As our country continues its push to lower the cost of healthcare, especially among the burgeoning population of seniors with age-related disabilities, transitioning to a value-based insurance design payment model that rewards value, rather than quantity, will become progressively more important. In the realms of musculoskeletal pain and movement dysfunction, this transition must be accompanied with sincere efforts to identify treatments that can effectively manage pain and reduce the total cost of care.
This article was written by Nikesh Patel, PT, DPT, a physical therapist and executive director of Alliance for Physical Therapy Quality and Innovation.
As our country continues its push to lower the cost of healthcare, especially among the burgeoning population of seniors with age-related disabilities, transitioning to a value-based insurance design (VBID) payment model that rewards value, rather than quantity, will become progressively more important. In the realms of musculoskeletal pain and movement dysfunction, this transition must be accompanied with sincere efforts to identify treatments that can effectively manage pain and reduce the total cost of care.

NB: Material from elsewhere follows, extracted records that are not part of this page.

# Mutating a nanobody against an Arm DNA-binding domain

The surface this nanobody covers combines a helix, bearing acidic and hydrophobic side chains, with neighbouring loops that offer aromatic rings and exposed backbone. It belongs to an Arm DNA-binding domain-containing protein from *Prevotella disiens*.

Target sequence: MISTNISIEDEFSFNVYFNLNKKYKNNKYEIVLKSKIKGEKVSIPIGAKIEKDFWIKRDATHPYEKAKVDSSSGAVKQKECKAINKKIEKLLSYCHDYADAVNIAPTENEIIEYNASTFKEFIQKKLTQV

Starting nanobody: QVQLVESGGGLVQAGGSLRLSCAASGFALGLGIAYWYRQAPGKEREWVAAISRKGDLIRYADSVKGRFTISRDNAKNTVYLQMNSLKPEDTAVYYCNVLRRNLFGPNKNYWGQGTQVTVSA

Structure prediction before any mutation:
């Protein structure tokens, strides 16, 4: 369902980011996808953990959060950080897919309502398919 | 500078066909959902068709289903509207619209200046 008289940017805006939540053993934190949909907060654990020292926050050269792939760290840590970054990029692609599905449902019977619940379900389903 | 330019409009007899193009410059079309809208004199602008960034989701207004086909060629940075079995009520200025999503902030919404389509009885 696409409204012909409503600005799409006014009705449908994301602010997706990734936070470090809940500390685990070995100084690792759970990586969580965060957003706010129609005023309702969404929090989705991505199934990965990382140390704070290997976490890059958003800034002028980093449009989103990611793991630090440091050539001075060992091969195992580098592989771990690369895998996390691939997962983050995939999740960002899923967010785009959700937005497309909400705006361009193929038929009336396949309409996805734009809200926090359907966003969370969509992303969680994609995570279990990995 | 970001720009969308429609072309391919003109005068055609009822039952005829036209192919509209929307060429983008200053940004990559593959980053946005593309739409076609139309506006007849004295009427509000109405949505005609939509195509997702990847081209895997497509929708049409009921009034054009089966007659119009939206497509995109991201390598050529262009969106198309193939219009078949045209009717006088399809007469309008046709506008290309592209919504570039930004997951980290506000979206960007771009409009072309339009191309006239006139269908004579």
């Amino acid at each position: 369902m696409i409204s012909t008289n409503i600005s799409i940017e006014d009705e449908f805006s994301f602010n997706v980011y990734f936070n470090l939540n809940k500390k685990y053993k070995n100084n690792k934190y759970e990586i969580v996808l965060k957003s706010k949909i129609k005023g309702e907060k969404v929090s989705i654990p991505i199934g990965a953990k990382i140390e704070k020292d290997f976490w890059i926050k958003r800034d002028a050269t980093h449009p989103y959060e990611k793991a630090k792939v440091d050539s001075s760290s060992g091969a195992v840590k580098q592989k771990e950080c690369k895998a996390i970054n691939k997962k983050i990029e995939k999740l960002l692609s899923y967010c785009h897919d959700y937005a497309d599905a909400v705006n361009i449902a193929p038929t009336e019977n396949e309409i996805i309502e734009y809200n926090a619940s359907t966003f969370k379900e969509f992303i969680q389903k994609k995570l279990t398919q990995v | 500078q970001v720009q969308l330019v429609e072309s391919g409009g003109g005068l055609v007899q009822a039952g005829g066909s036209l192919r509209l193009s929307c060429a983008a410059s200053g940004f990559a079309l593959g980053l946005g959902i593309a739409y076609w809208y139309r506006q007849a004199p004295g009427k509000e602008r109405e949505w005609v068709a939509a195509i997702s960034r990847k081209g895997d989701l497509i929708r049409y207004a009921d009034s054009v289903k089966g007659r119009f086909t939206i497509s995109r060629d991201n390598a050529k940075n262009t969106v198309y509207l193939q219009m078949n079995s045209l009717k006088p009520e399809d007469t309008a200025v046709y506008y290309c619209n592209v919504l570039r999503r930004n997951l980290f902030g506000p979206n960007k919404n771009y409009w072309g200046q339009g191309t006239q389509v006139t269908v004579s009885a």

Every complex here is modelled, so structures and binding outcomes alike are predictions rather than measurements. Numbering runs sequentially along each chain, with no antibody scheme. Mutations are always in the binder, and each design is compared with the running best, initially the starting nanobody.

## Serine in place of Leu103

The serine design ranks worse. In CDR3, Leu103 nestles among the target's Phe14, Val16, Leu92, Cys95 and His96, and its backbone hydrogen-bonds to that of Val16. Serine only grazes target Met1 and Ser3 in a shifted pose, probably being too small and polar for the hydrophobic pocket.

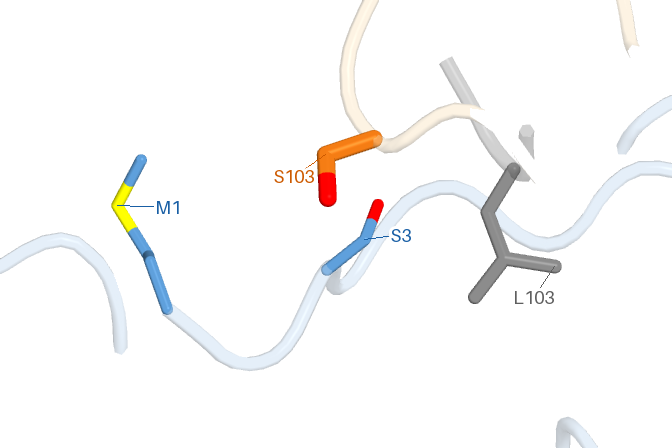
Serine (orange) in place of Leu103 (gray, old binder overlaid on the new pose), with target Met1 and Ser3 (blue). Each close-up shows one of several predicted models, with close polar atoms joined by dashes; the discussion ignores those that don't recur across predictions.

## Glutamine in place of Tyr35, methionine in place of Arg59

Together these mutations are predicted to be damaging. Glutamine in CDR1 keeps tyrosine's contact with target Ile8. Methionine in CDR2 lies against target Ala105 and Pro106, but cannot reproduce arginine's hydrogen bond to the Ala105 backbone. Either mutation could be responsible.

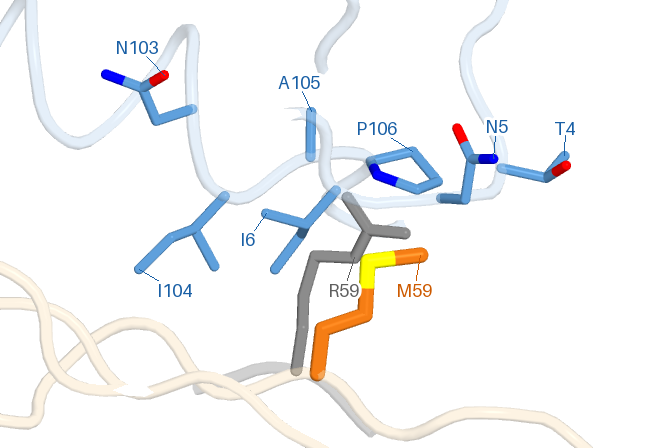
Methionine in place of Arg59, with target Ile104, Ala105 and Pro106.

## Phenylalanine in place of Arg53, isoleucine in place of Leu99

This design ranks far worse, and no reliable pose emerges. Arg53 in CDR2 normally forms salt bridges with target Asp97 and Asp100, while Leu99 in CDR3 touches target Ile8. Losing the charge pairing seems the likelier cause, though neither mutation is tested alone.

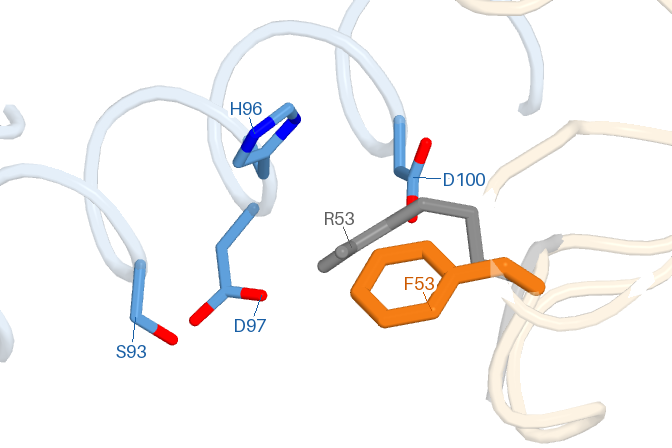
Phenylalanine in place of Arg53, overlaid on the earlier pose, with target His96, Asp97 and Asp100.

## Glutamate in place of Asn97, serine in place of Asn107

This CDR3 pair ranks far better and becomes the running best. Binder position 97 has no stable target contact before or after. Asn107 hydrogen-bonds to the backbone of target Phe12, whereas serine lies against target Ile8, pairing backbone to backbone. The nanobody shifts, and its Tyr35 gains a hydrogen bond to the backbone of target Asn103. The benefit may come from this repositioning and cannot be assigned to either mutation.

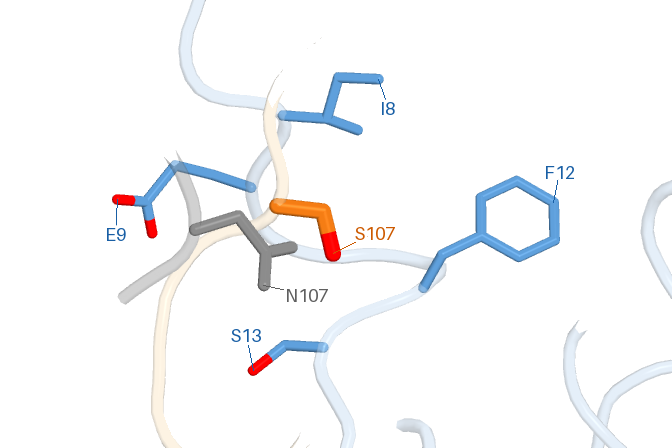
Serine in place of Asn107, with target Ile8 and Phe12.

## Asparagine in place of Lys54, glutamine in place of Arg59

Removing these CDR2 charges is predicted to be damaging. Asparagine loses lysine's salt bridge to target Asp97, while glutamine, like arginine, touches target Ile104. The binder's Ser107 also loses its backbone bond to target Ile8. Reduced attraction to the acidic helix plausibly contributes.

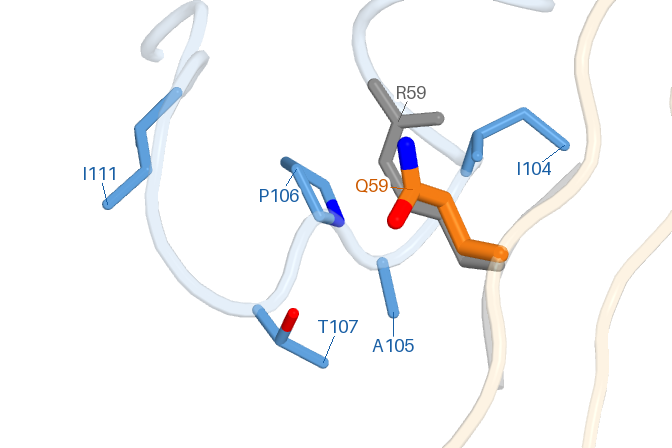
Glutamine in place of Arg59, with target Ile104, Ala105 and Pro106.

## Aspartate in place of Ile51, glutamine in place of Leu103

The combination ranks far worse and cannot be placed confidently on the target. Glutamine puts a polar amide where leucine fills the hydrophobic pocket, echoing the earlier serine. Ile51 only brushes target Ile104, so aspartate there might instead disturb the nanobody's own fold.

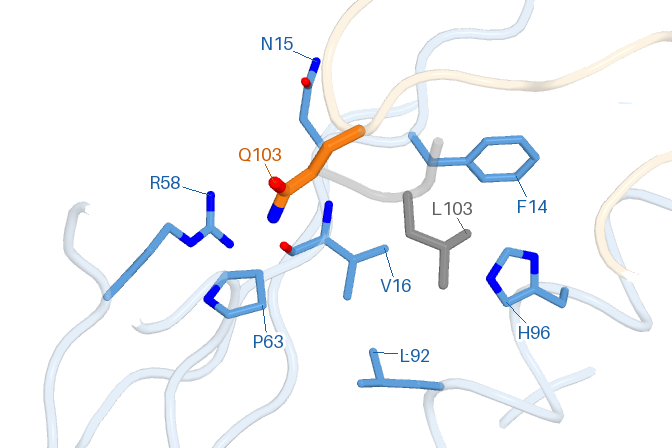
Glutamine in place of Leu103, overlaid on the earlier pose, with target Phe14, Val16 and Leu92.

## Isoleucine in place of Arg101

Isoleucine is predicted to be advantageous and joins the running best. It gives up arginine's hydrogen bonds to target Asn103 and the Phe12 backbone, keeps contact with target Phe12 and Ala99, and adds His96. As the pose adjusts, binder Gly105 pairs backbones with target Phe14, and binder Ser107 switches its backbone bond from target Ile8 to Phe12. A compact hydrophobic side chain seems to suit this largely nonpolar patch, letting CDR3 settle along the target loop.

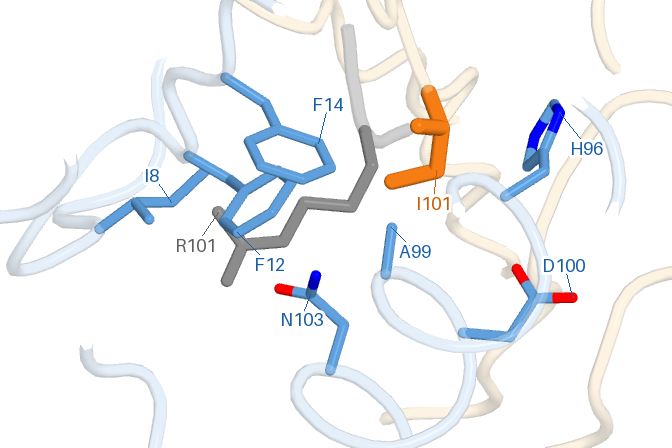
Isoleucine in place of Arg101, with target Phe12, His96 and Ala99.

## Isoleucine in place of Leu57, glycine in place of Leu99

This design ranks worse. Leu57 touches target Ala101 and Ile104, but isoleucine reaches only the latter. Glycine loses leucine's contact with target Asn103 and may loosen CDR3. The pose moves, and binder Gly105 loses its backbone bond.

Within this context, there is a growing recognition that a treatment approach beginning with early physical therapy (PT) not only reduces short- and longer term healthcare costs, but often decreases pain, improves function, and helps patients return to work.1 Further, a new report establishing benchmarks of quality care in the field of physical therapy found clinically important improvements in patient-reported outcomes were observed across body regions over 12-14 PT visits.2
It’s an approach that has proven valuable to countless patients and stands to benefit both public and private payers.

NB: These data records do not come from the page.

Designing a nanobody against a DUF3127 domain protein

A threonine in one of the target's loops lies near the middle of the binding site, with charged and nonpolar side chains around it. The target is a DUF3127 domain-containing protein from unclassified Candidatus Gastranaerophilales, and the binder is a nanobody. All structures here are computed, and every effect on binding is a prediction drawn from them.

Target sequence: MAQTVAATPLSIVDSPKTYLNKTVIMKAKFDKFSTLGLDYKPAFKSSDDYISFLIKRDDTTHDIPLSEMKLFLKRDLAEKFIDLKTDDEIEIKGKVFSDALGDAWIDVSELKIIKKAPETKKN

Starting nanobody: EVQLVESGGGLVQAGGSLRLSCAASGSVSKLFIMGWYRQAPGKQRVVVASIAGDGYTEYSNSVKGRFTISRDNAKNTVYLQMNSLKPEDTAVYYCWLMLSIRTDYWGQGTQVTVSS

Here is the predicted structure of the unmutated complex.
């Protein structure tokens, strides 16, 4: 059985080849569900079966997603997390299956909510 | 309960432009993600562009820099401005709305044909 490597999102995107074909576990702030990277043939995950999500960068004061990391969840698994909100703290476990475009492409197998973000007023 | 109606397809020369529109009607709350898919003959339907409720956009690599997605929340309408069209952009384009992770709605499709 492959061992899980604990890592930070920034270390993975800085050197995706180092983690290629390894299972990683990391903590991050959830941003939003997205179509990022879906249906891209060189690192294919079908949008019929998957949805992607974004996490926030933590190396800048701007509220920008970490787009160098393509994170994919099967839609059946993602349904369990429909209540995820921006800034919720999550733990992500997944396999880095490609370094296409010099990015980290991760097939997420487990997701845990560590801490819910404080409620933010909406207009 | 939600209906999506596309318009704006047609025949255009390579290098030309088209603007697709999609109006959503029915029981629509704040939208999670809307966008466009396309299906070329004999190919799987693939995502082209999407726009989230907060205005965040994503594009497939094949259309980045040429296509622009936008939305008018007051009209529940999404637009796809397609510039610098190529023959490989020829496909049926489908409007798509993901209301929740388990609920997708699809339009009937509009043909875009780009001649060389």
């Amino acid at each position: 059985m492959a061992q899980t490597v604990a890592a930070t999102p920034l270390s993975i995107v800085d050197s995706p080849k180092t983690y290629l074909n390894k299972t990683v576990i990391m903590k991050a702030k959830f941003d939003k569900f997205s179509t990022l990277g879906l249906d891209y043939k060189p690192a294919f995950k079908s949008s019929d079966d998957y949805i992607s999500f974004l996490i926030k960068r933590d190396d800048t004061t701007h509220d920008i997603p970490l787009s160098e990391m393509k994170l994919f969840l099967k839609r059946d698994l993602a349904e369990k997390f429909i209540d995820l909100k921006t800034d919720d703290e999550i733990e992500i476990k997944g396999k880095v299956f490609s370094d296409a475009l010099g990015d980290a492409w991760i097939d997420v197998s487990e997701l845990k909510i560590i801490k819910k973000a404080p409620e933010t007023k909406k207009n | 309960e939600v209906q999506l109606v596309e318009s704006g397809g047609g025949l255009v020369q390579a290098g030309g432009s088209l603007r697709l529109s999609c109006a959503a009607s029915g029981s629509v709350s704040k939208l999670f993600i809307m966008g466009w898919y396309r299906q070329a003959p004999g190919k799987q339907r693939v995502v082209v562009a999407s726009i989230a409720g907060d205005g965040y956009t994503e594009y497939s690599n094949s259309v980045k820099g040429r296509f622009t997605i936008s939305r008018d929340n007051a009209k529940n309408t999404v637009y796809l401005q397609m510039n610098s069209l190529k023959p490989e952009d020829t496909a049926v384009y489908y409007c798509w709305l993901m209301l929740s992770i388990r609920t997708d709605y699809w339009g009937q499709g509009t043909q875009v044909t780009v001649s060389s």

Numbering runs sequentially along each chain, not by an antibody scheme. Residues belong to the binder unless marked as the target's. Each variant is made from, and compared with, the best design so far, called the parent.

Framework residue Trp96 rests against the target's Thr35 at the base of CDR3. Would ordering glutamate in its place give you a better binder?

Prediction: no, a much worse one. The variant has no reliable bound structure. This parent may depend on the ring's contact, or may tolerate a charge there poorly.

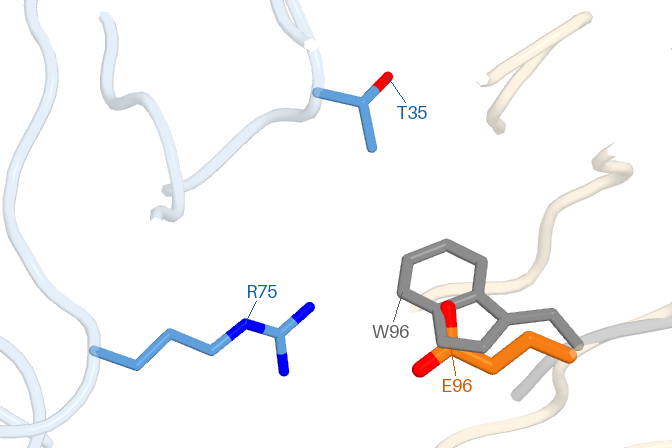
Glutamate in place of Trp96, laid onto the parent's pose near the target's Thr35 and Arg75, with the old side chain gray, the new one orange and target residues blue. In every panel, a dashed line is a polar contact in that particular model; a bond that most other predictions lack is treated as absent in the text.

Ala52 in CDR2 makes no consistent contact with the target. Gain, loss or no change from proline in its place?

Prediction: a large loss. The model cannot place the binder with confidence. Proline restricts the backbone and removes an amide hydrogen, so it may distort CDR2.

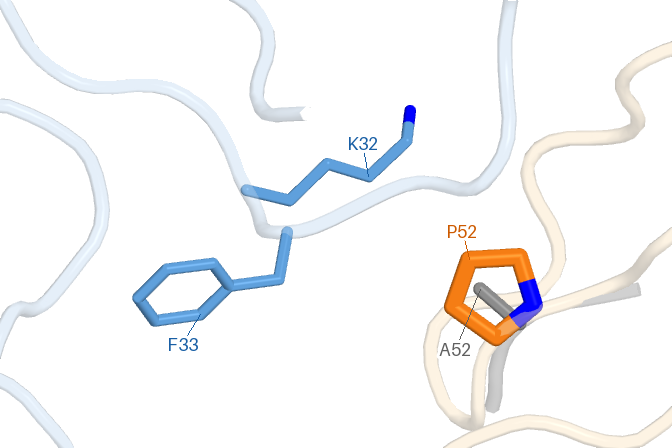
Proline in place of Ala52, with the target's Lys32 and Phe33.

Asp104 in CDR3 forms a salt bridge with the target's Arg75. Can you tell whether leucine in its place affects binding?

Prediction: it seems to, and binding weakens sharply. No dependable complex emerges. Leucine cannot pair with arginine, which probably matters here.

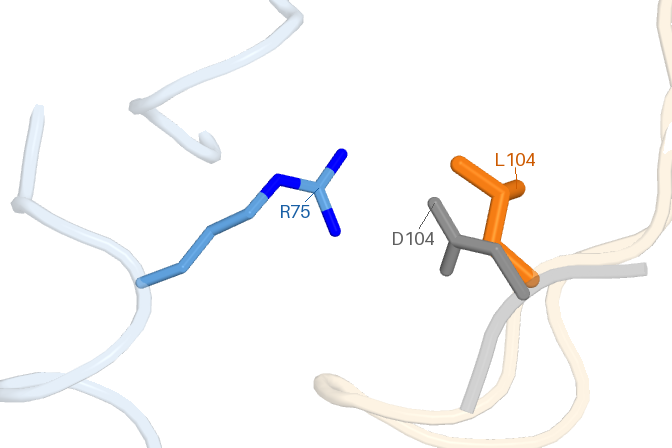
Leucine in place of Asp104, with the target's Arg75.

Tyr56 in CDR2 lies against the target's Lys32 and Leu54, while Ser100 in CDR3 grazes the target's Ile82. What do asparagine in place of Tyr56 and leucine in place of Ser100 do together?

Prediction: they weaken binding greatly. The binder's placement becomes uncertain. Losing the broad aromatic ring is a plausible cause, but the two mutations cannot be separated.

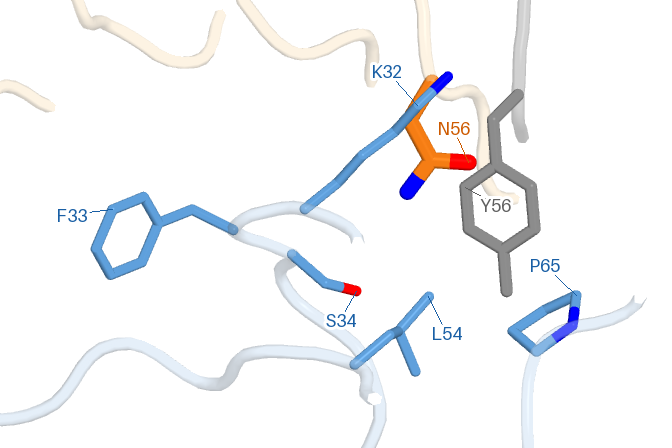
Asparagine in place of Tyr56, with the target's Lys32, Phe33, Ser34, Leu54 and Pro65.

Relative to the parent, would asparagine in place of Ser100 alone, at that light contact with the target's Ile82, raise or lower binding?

Physical therapists are highly trained professionals who assess and treat people of all ages and abilities to maximize their mobility and help them improve or maintain their function and quality of life. Given the many benefits of PT, the number of Medicare beneficiaries who have received outpatient physical therapy from this group of skilled professionals has increased in recent years from 3.96 million in 2008 to nearly 6 million in 2015.3-4
From a cost and outcomes perspective, it’s easy to understand the trend: PT is a cost-effective first intervention that saves time and money, especially when utilized early in the treatment process. According to a study conducted by the Moran Company, use of PT as a first intervention for lower back pain resulted in 19% lower costs to the Medicare program when compared with injections as a first intervention, and 75% lower costs when compared with surgery as a first intervention. Beneficiaries who received PT early (within first 15 days of their diagnosis) had lower average treatment costs than those who began PT later.5 In fact, those beneficiaries who received therapy within the first 15 days (compared to 45-90 days post diagnosis) had downstream costs that were 27% lower on average. Further, the evidence suggests that the frequency in which patients attend PT appointments can also impact cost. Patients diagnosed with lower back pain who visited a physical therapist between 9-to-12 times reduced Medicare Part A/B spending by 32% compared with beneficiaries who only attended a single appointment.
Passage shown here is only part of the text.